One of the major challenges arising from this new era of personalised medicine is that it will require the collection of a significant amount of information about individuals, including sensitive healthcare information. It is, of course, imperative that this information be safeguarded and protected. We need to be urgently addressing questions around how we can balance the need to share health information with the right to privacy and how we can provide personalized products without the user losing control over their own personal data. There is also uncertainty about whether our technology has the capacity to create intelligent systems that understand the risks to an individual’s health and are able to take clinically robust decisions on the acceptability of risk and the prioritisation of treatments. There is really one burning question underlying all of these: Can we have enough faith in AI and certainty in its reliability to trust it with our lives?
Certainly, we should not proceed with blind trust in AI systems. Indeed, we are not doing so. Across the world and in the EU, legislative steps are currently underway to regulate the way in which AI interacts with health data. However, allowing AI to make decisions about our health is something that goes beyond procedures and regulations to raise deep and overarching questions of ethics. We anticipate such ethical questions will be discussed in great detail over the coming decade.
The most important factor for an investor — aside from the strength of a target’s team and the viability of its product — is the level of certainty about the likelihood of its product being a success. Investors will want to gauge the evidence which a target has gathered to demonstrate that its customers, or potential customers, trust and are willing to pay for its product.

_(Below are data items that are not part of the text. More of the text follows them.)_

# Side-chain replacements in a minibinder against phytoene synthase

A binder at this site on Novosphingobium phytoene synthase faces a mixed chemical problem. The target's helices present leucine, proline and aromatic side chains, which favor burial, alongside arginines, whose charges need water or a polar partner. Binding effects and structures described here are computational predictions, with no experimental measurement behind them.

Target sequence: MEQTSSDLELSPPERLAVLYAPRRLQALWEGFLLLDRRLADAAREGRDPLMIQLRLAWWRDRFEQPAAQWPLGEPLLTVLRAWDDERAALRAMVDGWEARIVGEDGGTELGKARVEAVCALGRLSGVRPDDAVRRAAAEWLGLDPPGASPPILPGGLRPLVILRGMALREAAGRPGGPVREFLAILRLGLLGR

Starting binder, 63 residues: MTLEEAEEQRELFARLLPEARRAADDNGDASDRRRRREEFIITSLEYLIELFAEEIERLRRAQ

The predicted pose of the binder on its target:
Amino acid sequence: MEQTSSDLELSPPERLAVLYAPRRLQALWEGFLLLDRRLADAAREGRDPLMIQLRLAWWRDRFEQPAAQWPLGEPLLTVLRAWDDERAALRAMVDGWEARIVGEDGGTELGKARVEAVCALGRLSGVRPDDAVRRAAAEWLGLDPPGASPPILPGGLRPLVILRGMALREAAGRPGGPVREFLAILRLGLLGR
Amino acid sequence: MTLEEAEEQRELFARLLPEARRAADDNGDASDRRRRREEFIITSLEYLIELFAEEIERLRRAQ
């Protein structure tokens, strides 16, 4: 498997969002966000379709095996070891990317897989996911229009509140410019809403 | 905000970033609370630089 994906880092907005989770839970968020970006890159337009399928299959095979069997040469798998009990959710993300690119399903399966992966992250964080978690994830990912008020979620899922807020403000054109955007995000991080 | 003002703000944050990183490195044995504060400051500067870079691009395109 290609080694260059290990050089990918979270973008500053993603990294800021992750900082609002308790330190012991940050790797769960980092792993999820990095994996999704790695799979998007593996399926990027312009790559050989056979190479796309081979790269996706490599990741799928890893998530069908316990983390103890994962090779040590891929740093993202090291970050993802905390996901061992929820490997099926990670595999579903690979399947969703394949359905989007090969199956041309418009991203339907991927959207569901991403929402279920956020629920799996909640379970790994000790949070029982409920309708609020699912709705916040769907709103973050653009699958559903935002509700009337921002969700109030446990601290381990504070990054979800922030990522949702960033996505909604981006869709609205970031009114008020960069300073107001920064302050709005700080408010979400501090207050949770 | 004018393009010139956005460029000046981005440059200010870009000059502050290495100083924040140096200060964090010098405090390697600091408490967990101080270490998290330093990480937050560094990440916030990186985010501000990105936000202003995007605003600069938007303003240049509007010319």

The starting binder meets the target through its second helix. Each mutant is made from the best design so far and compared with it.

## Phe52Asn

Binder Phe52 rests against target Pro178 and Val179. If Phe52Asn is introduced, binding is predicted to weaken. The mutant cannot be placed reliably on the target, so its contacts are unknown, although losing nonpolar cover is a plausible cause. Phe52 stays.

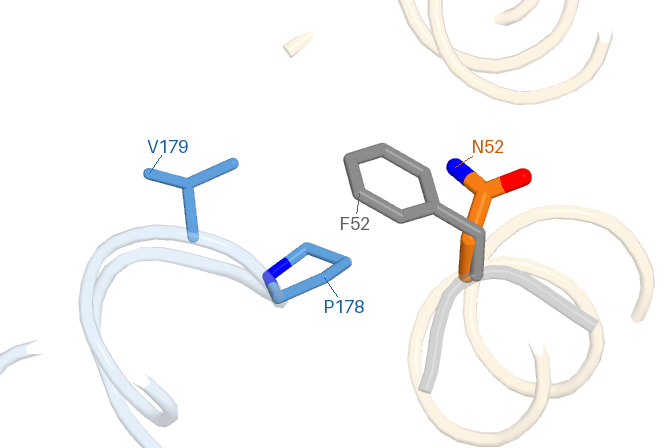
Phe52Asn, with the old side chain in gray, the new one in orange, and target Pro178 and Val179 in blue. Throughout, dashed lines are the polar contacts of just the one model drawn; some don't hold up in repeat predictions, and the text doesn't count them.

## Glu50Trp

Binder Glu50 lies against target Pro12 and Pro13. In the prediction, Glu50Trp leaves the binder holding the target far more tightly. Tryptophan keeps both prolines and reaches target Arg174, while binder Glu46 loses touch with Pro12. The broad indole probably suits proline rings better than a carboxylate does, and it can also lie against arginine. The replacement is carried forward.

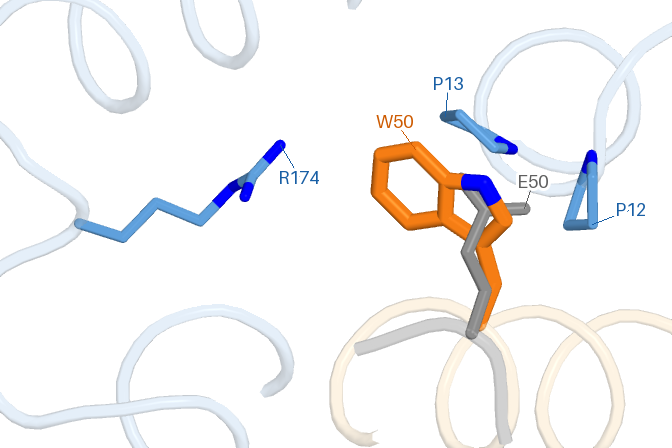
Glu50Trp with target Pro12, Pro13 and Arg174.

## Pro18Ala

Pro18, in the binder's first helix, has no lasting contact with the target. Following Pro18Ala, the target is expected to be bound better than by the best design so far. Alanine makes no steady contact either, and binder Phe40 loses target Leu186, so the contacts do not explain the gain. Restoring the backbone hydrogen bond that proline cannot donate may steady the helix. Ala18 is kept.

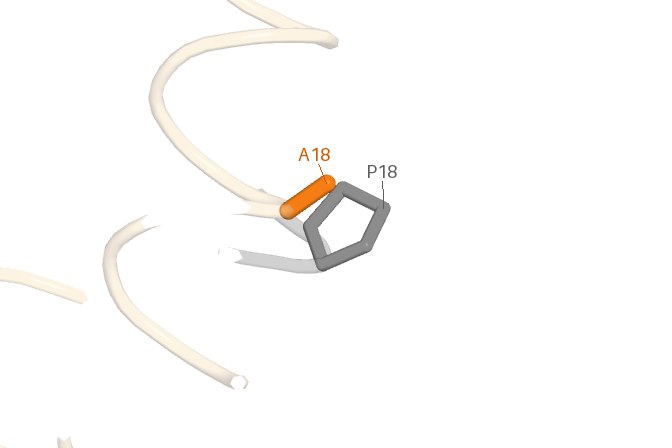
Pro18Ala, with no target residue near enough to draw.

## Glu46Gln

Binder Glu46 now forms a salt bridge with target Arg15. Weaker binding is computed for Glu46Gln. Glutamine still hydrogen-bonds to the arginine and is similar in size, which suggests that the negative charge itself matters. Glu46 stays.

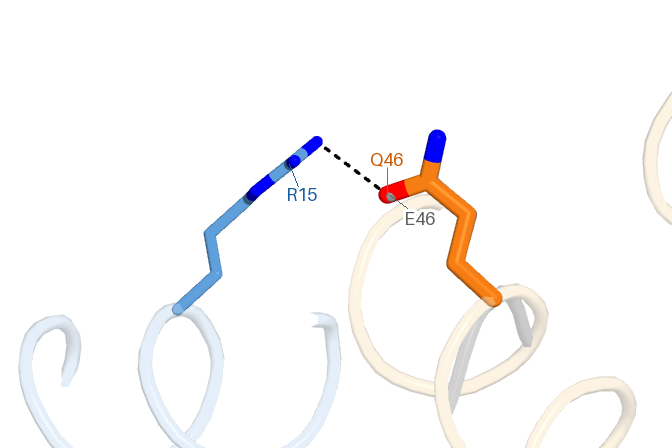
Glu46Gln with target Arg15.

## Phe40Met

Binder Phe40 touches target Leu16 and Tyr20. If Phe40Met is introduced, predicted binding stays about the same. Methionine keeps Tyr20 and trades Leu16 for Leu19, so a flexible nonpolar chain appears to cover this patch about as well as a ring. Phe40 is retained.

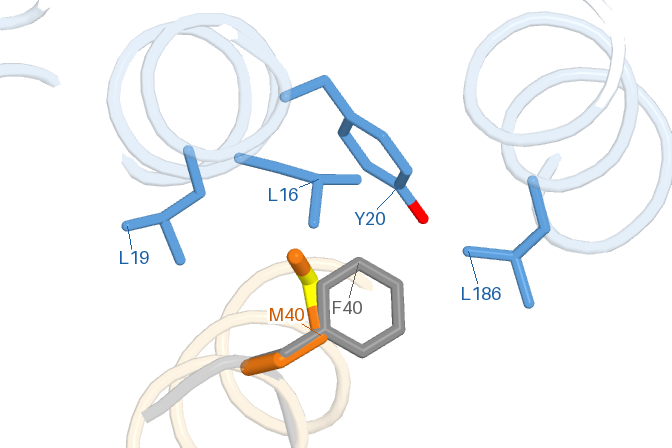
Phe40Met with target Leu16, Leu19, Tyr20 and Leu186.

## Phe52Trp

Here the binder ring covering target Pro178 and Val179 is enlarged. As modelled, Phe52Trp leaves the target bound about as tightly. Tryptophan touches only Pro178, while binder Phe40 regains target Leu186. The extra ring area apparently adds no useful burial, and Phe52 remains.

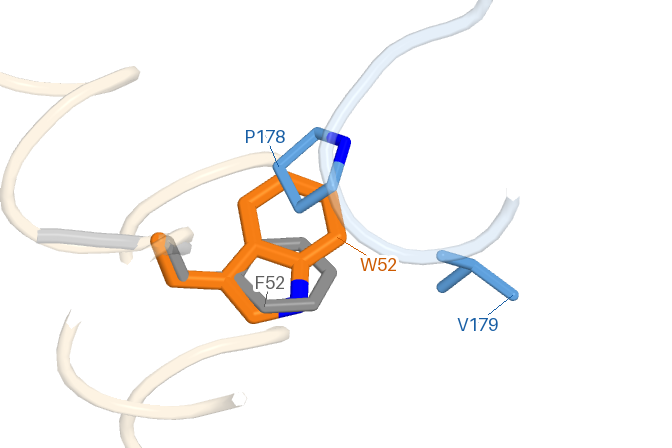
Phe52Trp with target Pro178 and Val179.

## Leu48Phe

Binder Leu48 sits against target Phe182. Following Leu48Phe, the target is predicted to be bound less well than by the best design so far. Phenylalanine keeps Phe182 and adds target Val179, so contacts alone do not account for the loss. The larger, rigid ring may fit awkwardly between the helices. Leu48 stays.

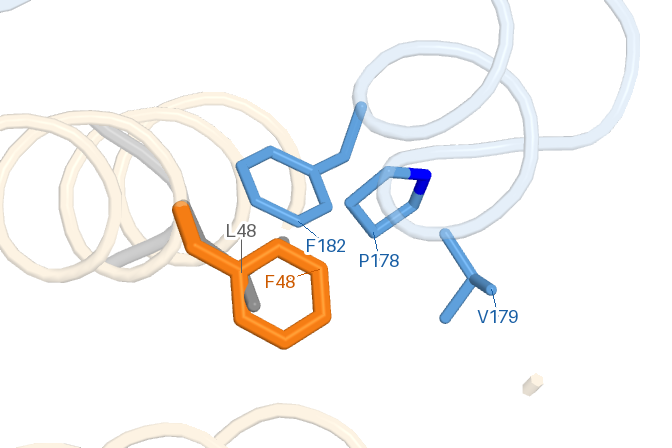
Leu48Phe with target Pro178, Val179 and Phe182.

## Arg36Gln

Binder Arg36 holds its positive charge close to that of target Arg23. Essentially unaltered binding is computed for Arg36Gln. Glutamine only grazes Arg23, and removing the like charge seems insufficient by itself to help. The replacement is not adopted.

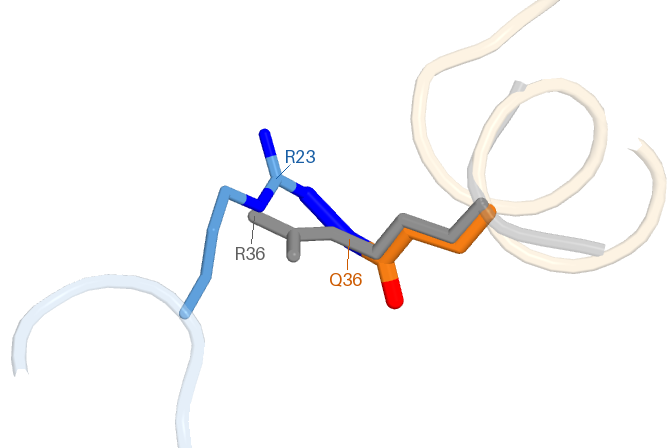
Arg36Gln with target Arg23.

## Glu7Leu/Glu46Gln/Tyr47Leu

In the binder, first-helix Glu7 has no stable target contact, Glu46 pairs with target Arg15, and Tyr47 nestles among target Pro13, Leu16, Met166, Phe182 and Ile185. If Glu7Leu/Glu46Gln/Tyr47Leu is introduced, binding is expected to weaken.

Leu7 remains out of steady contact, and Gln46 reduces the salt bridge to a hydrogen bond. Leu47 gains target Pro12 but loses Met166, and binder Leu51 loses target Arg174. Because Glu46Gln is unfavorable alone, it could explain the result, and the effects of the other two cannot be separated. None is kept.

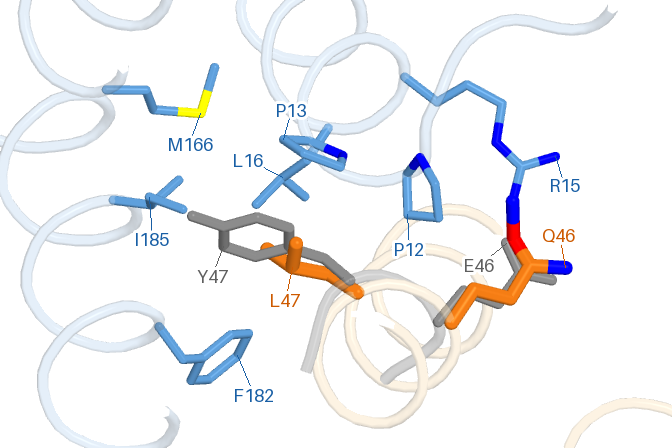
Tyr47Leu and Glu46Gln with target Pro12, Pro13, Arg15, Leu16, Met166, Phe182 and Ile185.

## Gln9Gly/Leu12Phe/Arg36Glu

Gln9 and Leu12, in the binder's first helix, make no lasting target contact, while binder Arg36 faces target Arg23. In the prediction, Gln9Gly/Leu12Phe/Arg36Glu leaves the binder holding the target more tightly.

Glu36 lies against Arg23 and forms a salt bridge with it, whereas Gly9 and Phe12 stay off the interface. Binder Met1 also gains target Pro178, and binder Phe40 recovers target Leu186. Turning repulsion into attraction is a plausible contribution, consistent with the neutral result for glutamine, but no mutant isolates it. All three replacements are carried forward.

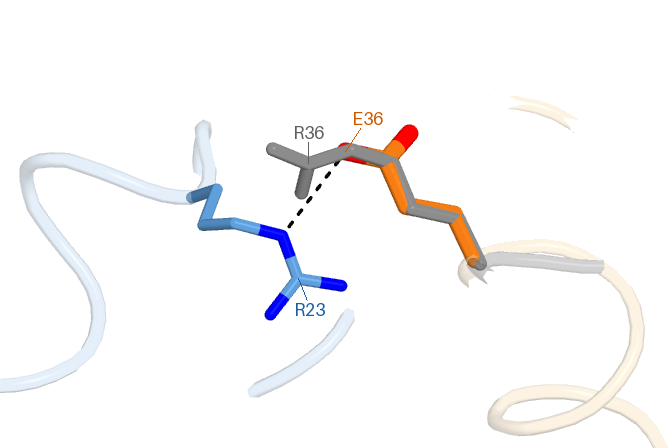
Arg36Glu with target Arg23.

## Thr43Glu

The bedrock for doing so is to comprehensively demonstrate to investors that the product has the relevant certifications and approvals demonstrating its reliability and safety. But potential investors will also want to see evidence of wider market research conducted to show that there are a significant number of customers with an unresolved (or unknown) problem which the product addresses and who are willing and able to pay for it.
Origen produces personalised medicine products, and this means that in order to secure funding rounds, we needed to convince our investors about the validity of our research into wider market questions, such as how genetic information affect your health and how professionals might use enhanced availability of genetic information to improve their decision making. For example, at a micro level, we demonstrated that knowledge of the way in which a patient’s genetic makeup predisposes them to metabolise a drug can enable it to be prescribed more accurately. At a macro level, we convinced our investors that the availability of reliable, rigorously verified genetic information for use in daily clinical practice has the potential to create a sea of change in the delivery of healthcare.